Having analyzed each of these factors with respect to the debtor, the court determined that the debtor’s plan was not feasible. As the court stated, the problem is that the debtor stumbled at the starting line by failing to meet its own projections. In fact, it did not even have enough cash on hand to pay administrative expenses on the effective date. The debtor tried to argue, unsuccessfully, that it either had or would get agreements from administrative claimants to defer effective date payments and that the unavoidable delays in resolving claims would allow the debtor essentially to put off plan payments until a time at which its operations generated sufficient revenues. The court found that failure to prove that the debtor could make the initial round of payments under the plan signaled an impending crisis. Moreover, the debtor failed to provide evidence of how the balloon payments under the plan (which were significant) would be paid, and in the court’s words, was asking the court to “take yet another leap of faith” that such payments would be satisfied through deferrals or refinancings. Thus, in light of the debtor’s struggles during the case, its crushing debt load, and lack of capital or cushion of any sort, the court concluded that the plan would not work.
Fairness & Equitableness
The court held that the chapter 11 plan was not confirmable for one additional, independent reason.

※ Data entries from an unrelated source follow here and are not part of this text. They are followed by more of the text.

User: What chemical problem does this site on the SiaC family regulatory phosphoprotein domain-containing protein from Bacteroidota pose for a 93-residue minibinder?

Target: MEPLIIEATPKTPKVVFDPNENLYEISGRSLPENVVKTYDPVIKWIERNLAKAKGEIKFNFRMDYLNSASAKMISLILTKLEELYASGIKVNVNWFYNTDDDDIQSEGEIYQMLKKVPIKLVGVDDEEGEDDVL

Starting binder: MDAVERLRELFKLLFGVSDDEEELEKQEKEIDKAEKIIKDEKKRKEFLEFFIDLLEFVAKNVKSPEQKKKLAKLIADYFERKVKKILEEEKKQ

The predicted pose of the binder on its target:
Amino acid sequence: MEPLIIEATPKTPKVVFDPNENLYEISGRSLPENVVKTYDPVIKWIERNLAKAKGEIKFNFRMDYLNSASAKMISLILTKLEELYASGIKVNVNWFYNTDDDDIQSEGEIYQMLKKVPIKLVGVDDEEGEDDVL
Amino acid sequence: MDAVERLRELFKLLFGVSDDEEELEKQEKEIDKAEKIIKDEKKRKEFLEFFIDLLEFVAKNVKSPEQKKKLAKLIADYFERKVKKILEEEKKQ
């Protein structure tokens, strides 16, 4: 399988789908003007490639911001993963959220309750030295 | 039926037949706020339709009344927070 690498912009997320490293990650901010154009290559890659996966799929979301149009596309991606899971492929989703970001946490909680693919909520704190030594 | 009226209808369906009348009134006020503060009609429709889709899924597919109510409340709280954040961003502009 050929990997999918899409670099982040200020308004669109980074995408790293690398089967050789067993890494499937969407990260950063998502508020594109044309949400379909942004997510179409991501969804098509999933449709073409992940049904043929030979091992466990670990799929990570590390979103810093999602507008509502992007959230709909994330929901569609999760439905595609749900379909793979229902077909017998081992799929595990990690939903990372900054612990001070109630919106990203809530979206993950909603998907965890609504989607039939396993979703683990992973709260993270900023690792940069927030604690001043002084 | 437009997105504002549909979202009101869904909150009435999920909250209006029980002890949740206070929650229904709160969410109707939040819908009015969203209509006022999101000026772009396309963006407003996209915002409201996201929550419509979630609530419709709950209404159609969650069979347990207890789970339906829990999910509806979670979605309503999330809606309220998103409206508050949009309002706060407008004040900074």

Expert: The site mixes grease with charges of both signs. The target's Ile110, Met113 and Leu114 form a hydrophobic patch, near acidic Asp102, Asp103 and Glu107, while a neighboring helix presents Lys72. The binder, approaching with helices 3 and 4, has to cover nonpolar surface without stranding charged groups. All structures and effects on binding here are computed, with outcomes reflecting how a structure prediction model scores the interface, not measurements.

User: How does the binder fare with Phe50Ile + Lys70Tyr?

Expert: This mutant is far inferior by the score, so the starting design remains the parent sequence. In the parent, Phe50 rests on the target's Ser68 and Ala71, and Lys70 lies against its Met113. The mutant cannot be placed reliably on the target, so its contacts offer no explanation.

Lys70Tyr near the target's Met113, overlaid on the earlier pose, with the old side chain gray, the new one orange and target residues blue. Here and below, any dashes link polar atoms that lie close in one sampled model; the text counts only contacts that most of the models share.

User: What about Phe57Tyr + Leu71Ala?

Section 506(b) of the Bankruptcy Code provides that oversecured creditors may add reasonable and necessary attorneys’ fees to their claims as long as such fees do not exceed the excess collateral value, and such fees are provided for under the agreement or the state statute under which the claim arose. The debtor’s plan, however, allowed attorneys’ fees of secured creditors to be paid without interest through installment payments, which would commence only after the underlying secured claim was paid off. In AgStar’s case, this would mean that its attorneys’ fees (if otherwise allowed) would only start to be paid in installments after the balloon payment on the underlying secured claim in 2028. The court held that the failure to capitalize the attorneys’ fees in such circumstance meant that AgStar would receive much less than the present value of its claim under the plan, making the plan not fair and equitable under section 1129(b) of the Bankruptcy Code.

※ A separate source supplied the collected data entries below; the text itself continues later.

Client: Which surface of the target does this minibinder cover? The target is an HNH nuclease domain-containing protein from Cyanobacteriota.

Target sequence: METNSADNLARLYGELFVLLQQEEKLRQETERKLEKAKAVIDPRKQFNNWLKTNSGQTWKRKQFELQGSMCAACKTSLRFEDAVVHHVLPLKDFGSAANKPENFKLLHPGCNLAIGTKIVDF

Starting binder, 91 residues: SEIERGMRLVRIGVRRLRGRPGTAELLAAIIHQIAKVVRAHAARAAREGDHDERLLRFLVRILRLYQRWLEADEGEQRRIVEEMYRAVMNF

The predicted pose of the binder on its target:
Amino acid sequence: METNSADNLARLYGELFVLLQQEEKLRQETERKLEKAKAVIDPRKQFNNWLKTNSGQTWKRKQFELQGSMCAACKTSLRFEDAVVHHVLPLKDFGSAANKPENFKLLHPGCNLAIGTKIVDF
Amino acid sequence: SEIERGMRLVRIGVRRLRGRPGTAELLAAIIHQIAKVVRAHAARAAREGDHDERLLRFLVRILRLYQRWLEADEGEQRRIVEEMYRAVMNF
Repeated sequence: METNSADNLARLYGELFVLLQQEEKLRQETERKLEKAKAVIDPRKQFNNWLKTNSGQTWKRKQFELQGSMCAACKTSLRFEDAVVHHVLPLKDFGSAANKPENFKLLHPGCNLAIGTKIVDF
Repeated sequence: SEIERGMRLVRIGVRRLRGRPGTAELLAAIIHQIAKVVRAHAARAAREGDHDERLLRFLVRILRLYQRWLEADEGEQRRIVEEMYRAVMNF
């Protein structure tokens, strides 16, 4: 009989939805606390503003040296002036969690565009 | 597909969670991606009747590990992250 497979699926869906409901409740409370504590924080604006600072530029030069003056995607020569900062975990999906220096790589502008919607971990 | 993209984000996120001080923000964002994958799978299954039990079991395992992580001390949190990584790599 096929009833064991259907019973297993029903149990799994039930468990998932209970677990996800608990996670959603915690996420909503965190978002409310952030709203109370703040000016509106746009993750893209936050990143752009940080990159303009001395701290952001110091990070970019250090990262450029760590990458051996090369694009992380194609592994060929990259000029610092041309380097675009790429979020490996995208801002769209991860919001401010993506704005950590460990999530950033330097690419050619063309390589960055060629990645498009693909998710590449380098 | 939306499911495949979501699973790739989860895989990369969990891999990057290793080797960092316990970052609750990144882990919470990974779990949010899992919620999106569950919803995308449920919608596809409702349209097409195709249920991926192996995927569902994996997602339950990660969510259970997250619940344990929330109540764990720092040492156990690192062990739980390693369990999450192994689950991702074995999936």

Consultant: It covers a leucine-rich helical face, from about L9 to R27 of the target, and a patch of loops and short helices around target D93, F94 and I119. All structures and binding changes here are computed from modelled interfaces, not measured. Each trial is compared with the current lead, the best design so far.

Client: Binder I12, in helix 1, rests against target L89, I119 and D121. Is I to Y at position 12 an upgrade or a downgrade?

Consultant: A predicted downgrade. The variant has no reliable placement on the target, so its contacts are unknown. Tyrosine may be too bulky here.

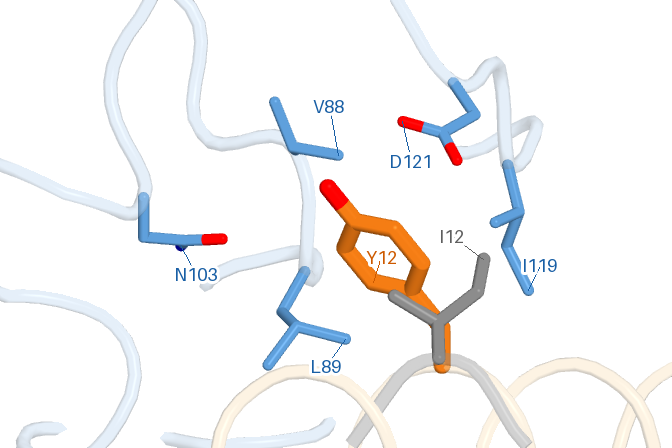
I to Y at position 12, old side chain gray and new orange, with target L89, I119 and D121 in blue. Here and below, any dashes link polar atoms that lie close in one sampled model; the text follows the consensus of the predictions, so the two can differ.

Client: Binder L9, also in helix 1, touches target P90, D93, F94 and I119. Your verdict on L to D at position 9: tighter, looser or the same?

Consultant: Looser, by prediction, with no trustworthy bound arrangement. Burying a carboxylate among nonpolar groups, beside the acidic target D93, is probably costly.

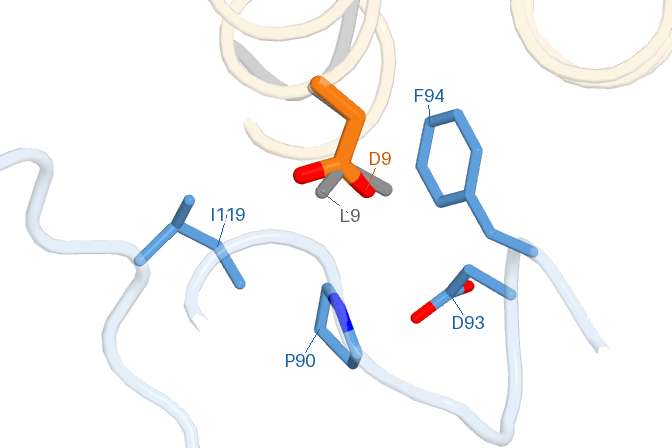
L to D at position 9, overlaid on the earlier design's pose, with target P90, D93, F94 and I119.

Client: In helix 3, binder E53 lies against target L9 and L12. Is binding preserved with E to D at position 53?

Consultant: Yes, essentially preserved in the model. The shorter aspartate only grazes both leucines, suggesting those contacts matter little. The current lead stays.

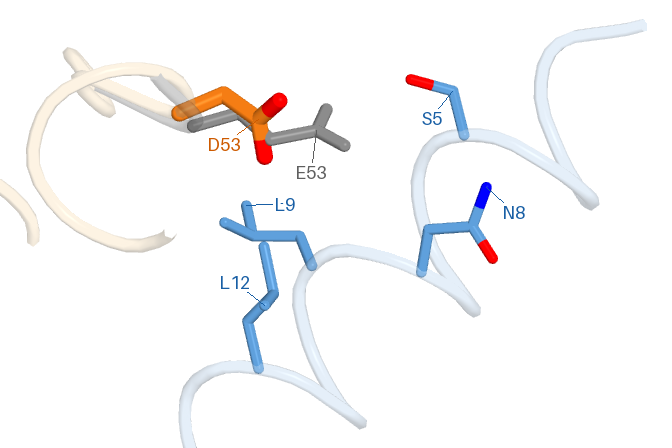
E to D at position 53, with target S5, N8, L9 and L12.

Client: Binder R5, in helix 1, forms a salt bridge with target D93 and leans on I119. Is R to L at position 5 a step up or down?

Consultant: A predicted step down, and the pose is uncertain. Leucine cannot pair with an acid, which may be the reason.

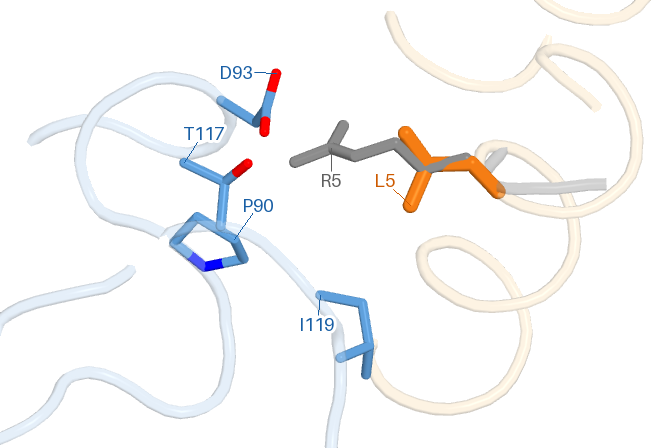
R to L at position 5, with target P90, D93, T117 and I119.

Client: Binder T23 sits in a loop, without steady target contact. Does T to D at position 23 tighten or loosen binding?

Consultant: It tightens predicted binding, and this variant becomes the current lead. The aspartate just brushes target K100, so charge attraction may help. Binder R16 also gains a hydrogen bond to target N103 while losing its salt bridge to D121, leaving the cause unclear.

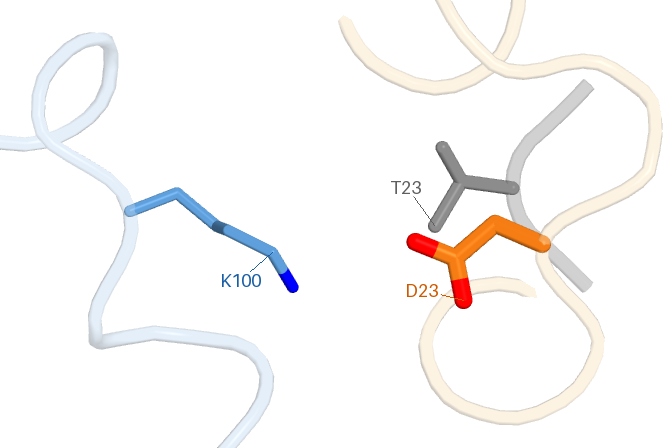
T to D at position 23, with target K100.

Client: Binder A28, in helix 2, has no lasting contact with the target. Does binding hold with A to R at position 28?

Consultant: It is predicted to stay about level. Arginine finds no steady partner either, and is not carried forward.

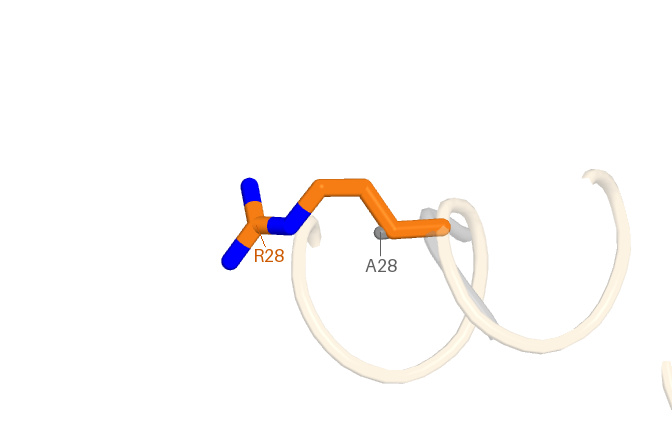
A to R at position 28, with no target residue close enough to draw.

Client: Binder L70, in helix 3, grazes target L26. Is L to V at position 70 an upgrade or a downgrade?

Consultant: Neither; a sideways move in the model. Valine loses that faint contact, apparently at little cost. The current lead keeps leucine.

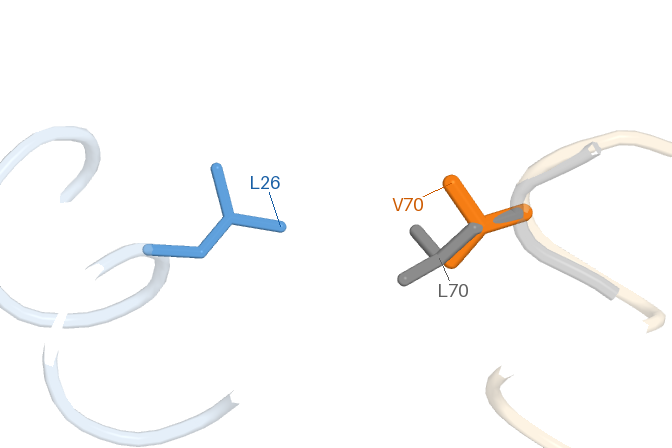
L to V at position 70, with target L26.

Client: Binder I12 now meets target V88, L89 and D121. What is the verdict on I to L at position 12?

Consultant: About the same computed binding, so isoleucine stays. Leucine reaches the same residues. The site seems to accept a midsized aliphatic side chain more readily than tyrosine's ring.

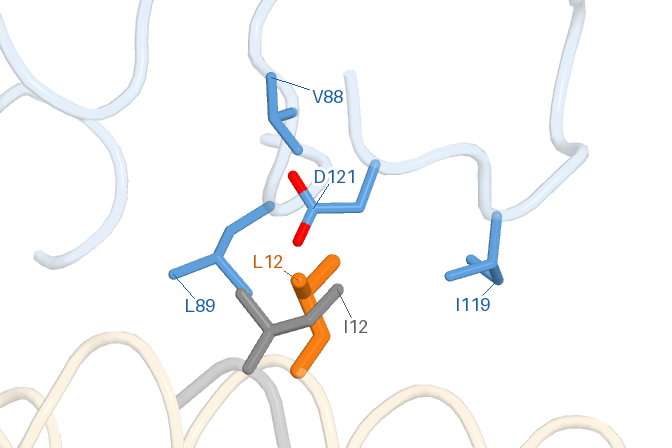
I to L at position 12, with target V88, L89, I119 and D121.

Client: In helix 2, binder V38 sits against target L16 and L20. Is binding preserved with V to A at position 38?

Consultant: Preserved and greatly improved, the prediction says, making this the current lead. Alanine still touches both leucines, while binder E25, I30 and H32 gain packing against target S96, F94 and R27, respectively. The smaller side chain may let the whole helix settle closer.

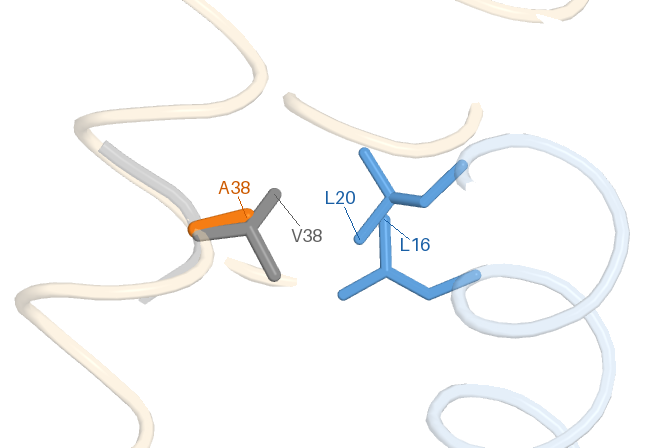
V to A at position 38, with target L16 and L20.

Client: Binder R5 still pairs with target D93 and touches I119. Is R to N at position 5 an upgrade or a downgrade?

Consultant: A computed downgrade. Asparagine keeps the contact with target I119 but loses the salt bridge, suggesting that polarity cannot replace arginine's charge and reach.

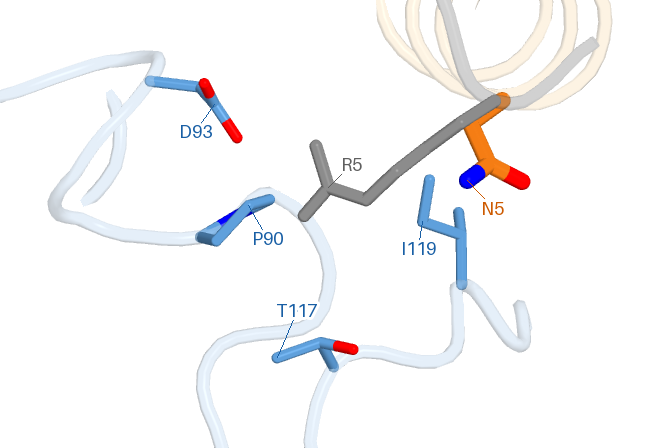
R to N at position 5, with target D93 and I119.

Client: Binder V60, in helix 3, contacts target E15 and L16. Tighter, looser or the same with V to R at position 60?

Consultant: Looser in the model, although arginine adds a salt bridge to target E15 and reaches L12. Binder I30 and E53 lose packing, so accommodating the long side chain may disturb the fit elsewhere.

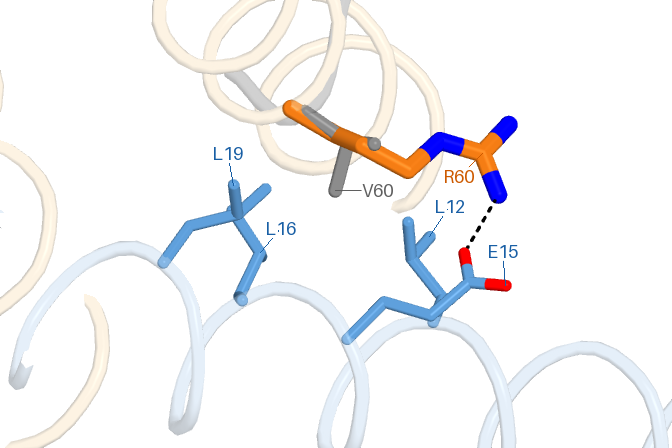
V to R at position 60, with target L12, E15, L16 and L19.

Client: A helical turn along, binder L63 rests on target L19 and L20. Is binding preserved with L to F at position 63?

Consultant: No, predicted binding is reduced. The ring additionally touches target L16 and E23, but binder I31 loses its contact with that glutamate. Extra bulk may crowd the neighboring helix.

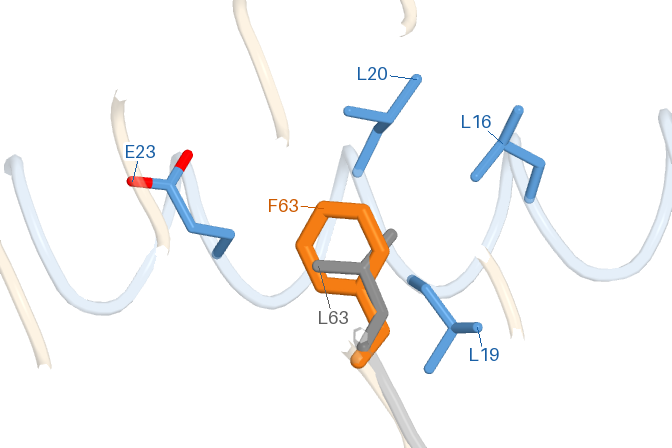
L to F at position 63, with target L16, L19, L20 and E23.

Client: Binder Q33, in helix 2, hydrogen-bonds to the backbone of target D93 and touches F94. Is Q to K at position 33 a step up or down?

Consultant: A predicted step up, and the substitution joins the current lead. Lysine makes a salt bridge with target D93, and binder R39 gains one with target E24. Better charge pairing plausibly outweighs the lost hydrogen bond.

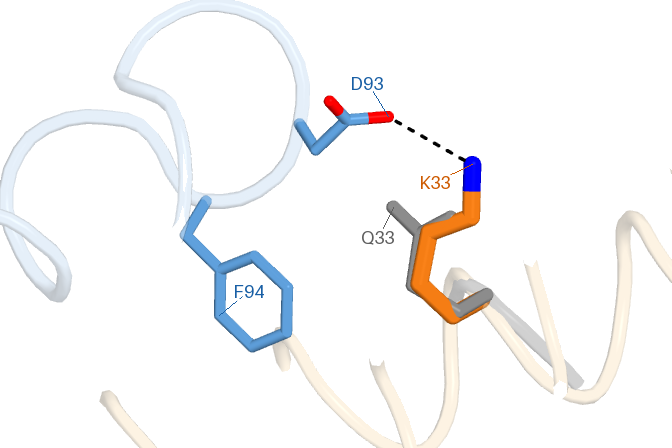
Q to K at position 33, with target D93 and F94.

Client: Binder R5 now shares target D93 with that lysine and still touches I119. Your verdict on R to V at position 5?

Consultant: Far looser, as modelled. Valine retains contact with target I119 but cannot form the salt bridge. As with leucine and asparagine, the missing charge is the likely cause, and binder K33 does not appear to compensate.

Aside from highlighting the obvious perils of missing projections out of the gate, Friendship Dairies demonstrates the difficulties debtors may face when making drastic changes to their operations during the chapter 11 case in an effort to rehabilitate themselves and premising their chapter 11 plan on the success of such operational changes. With more and more chapter “22”s and even chapter “33”s being filed, it is not surprising that courts may scrutinize feasibility of chapter 11 plans more closely.